Could you transcribe every record below exactly, leaving out any pictures?

START DATA RECORDS

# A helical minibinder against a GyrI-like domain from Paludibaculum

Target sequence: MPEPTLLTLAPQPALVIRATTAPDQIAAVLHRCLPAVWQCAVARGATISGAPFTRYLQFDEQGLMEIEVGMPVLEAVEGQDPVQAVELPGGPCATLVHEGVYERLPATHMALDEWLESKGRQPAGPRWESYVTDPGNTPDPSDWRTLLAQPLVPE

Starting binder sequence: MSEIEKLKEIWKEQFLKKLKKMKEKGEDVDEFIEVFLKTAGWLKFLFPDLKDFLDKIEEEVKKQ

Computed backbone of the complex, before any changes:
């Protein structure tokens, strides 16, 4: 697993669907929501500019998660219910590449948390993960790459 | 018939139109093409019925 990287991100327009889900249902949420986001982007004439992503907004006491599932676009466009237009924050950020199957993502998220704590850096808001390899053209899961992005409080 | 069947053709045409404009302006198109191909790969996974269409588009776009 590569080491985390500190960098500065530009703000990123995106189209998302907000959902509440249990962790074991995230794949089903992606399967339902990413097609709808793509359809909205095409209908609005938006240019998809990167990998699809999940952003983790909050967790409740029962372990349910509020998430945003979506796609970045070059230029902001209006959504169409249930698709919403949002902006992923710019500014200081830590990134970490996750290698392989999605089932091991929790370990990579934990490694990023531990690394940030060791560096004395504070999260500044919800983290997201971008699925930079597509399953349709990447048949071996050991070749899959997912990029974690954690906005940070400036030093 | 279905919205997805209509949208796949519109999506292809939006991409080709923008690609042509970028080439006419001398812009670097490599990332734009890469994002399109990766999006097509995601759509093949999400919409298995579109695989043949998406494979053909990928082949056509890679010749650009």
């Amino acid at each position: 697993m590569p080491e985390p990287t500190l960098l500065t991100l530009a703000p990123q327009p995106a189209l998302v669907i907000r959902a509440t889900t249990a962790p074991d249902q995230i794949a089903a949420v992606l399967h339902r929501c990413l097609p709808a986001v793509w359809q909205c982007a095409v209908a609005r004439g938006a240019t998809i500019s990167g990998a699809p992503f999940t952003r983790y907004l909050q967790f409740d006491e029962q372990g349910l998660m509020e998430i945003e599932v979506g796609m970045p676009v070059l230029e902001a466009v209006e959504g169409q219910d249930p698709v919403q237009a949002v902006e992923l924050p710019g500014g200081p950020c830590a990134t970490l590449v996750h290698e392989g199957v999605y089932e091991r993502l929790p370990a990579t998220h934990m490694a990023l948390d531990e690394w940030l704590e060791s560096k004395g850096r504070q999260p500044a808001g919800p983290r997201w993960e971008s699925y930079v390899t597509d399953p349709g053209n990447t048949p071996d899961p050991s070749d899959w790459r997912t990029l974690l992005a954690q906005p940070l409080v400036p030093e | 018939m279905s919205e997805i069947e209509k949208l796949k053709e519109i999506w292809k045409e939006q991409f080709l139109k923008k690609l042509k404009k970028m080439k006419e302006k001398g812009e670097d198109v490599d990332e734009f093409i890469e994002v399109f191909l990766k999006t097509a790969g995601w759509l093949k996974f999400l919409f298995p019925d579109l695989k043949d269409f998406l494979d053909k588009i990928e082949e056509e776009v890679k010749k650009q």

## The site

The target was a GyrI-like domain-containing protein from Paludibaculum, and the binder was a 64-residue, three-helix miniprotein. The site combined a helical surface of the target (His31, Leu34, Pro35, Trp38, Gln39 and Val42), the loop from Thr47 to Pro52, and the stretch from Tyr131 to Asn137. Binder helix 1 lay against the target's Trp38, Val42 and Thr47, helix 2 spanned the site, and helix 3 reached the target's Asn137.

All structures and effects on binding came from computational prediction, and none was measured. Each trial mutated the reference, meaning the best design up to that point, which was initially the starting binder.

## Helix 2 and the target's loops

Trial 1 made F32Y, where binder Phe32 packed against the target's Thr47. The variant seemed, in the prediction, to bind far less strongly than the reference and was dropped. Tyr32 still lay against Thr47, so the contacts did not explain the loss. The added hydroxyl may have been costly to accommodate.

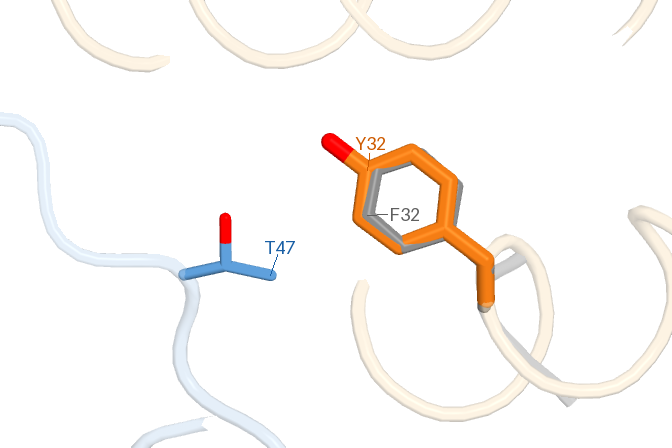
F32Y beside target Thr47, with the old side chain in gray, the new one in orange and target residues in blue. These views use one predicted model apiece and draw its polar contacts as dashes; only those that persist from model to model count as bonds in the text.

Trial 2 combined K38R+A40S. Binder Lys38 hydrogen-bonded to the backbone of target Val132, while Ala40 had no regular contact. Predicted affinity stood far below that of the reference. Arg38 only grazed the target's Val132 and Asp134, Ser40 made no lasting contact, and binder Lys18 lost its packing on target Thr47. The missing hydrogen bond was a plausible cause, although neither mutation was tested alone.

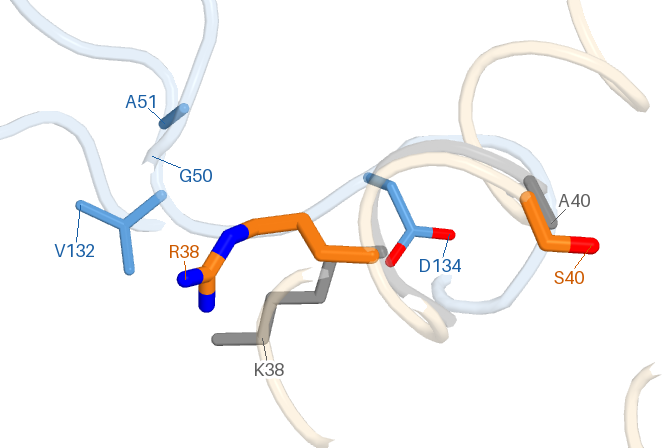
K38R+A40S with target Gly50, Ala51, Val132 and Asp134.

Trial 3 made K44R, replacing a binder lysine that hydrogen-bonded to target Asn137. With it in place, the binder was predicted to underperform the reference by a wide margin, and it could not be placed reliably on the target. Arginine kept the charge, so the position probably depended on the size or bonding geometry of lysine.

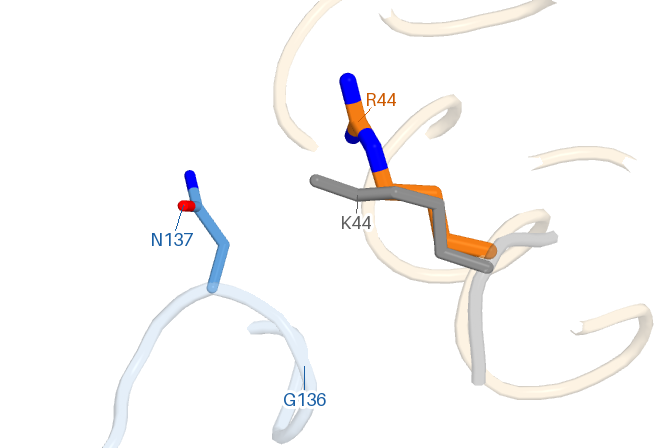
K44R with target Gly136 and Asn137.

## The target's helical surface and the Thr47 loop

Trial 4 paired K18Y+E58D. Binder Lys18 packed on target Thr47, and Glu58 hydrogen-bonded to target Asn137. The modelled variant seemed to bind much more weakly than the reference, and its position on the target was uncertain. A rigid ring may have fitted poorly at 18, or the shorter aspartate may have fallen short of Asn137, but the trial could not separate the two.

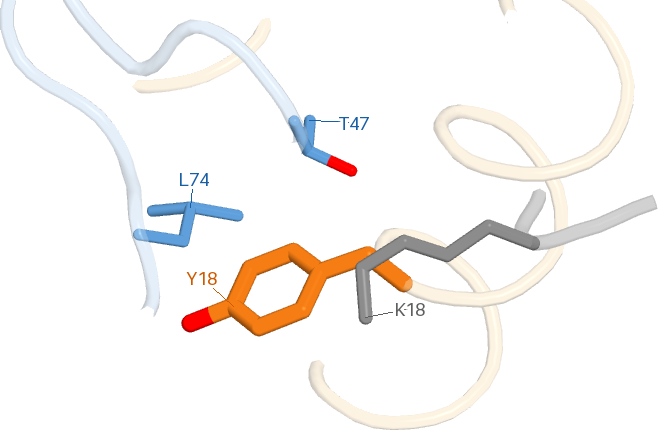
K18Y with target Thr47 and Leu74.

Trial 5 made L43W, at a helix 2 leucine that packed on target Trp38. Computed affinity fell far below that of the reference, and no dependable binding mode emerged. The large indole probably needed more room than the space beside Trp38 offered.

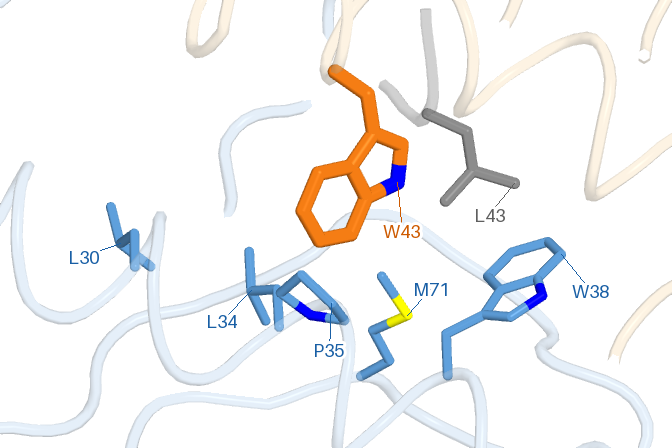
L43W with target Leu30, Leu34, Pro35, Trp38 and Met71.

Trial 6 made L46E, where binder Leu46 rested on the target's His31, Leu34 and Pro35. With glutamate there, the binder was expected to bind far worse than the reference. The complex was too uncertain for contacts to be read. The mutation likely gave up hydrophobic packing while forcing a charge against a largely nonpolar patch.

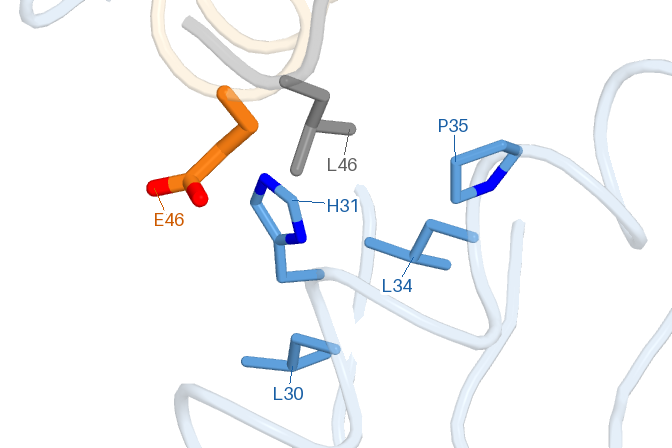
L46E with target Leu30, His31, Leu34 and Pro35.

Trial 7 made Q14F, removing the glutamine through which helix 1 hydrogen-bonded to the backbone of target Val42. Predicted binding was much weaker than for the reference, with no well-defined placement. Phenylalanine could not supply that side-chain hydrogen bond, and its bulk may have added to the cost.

END DATA RECORDS

| EXERCISE OUTPUT |
# A helical minibinder against a GyrI-like domain from Paludibaculum

Target sequence: MPEPTLLTLAPQPALVIRATTAPDQIAAVLHRCLPAVWQCAVARGATISGAPFTRYLQFDEQGLMEIEVGMPVLEAVEGQDPVQAVELPGGPCATLVHEGVYERLPATHMALDEWLESKGRQPAGPRWESYVTDPGNTPDPSDWRTLLAQPLVPE

Starting binder sequence: MSEIEKLKEIWKEQFLKKLKKMKEKGEDVDEFIEVFLKTAGWLKFLFPDLKDFLDKIEEEVKKQ

Computed backbone of the complex, before any changes:
């Protein structure tokens, strides 16, 4: 697993669907929501500019998660219910590449948390993960790459 | 018939139109093409019925 990287991100327009889900249902949420986001982007004439992503907004006491599932676009466009237009924050950020199957993502998220704590850096808001390899053209899961992005409080 | 069947053709045409404009302006198109191909790969996974269409588009776009 590569080491985390500190960098500065530009703000990123995106189209998302907000959902509440249990962790074991995230794949089903992606399967339902990413097609709808793509359809909205095409209908609005938006240019998809990167990998699809999940952003983790909050967790409740029962372990349910509020998430945003979506796609970045070059230029902001209006959504169409249930698709919403949002902006992923710019500014200081830590990134970490996750290698392989999605089932091991929790370990990579934990490694990023531990690394940030060791560096004395504070999260500044919800983290997201971008699925930079597509399953349709990447048949071996050991070749899959997912990029974690954690906005940070400036030093 | 279905919205997805209509949208796949519109999506292809939006991409080709923008690609042509970028080439006419001398812009670097490599990332734009890469994002399109990766999006097509995601759509093949999400919409298995579109695989043949998406494979053909990928082949056509890679010749650009």
């Amino acid at each position: 697993m590569p080491e985390p990287t500190l960098l500065t991100l530009a703000p990123q327009p995106a189209l998302v669907i907000r959902a509440t889900t249990a962790p074991d249902q995230i794949a089903a949420v992606l399967h339902r929501c990413l097609p709808a986001v793509w359809q909205c982007a095409v209908a609005r004439g938006a240019t998809i500019s990167g990998a699809p992503f999940t952003r983790y907004l909050q967790f409740d006491e029962q372990g349910l998660m509020e998430i945003e599932v979506g796609m970045p676009v070059l230029e902001a466009v209006e959504g169409q219910d249930p698709v919403q237009a949002v902006e992923l924050p710019g500014g200081p950020c830590a990134t970490l590449v996750h290698e392989g199957v999605y089932e091991r993502l929790p370990a990579t998220h934990m490694a990023l948390d531990e690394w940030l704590e060791s560096k004395g850096r504070q999260p500044a808001g919800p983290r997201w993960e971008s699925y930079v390899t597509d399953p349709g053209n990447t048949p071996d899961p050991s070749d899959w790459r997912t990029l974690l992005a954690q906005p940070l409080v400036p030093e | 018939m279905s919205e997805i069947e209509k949208l796949k053709e519109i999506w292809k045409e939006q991409f080709l139109k923008k690609l042509k404009k970028m080439k006419e302006k001398g812009e670097d198109v490599d990332e734009f093409i890469e994002v399109f191909l990766k999006t097509a790969g995601w759509l093949k996974f999400l919409f298995p019925d579109l695989k043949d269409f998406l494979d053909k588009i990928e082949e056509e776009v890679k010749k650009q």

## The site

The target was a GyrI-like domain-containing protein from Paludibaculum, and the binder was a 64-residue, three-helix miniprotein. The site combined a helical surface of the target (His31, Leu34, Pro35, Trp38, Gln39 and Val42), the loop from Thr47 to Pro52, and the stretch from Tyr131 to Asn137. Binder helix 1 lay against the target's Trp38, Val42 and Thr47, helix 2 spanned the site, and helix 3 reached the target's Asn137.

All structures and effects on binding came from computational prediction, and none was measured. Each trial mutated the reference, meaning the best design up to that point, which was initially the starting binder.

## Helix 2 and the target's loops

Trial 1 made F32Y, where binder Phe32 packed against the target's Thr47. The variant seemed, in the prediction, to bind far less strongly than the reference and was dropped. Tyr32 still lay against Thr47, so the contacts did not explain the loss. The added hydroxyl may have been costly to accommodate.

F32Y beside target Thr47, with the old side chain in gray, the new one in orange and target residues in blue. These views use one predicted model apiece and draw its polar contacts as dashes; only those that persist from model to model count as bonds in the text.

Trial 2 combined K38R+A40S. Binder Lys38 hydrogen-bonded to the backbone of target Val132, while Ala40 had no regular contact. Predicted affinity stood far below that of the reference. Arg38 only grazed the target's Val132 and Asp134, Ser40 made no lasting contact, and binder Lys18 lost its packing on target Thr47. The missing hydrogen bond was a plausible cause, although neither mutation was tested alone.

K38R+A40S with target Gly50, Ala51, Val132 and Asp134.

Trial 3 made K44R, replacing a binder lysine that hydrogen-bonded to target Asn137. With it in place, the binder was predicted to underperform the reference by a wide margin, and it could not be placed reliably on the target. Arginine kept the charge, so the position probably depended on the size or bonding geometry of lysine.

K44R with target Gly136 and Asn137.

## The target's helical surface and the Thr47 loop

Trial 4 paired K18Y+E58D. Binder Lys18 packed on target Thr47, and Glu58 hydrogen-bonded to target Asn137. The modelled variant seemed to bind much more weakly than the reference, and its position on the target was uncertain. A rigid ring may have fitted poorly at 18, or the shorter aspartate may have fallen short of Asn137, but the trial could not separate the two.

K18Y with target Thr47 and Leu74.

Trial 5 made L43W, at a helix 2 leucine that packed on target Trp38. Computed affinity fell far below that of the reference, and no dependable binding mode emerged. The large indole probably needed more room than the space beside Trp38 offered.

L43W with target Leu30, Leu34, Pro35, Trp38 and Met71.

Trial 6 made L46E, where binder Leu46 rested on the target's His31, Leu34 and Pro35. With glutamate there, the binder was expected to bind far worse than the reference. The complex was too uncertain for contacts to be read. The mutation likely gave up hydrophobic packing while forcing a charge against a largely nonpolar patch.

L46E with target Leu30, His31, Leu34 and Pro35.

Trial 7 made Q14F, removing the glutamine through which helix 1 hydrogen-bonded to the backbone of target Val42. Predicted binding was much weaker than for the reference, with no well-defined placement. Phenylalanine could not supply that side-chain hydrogen bond, and its bulk may have added to the cost.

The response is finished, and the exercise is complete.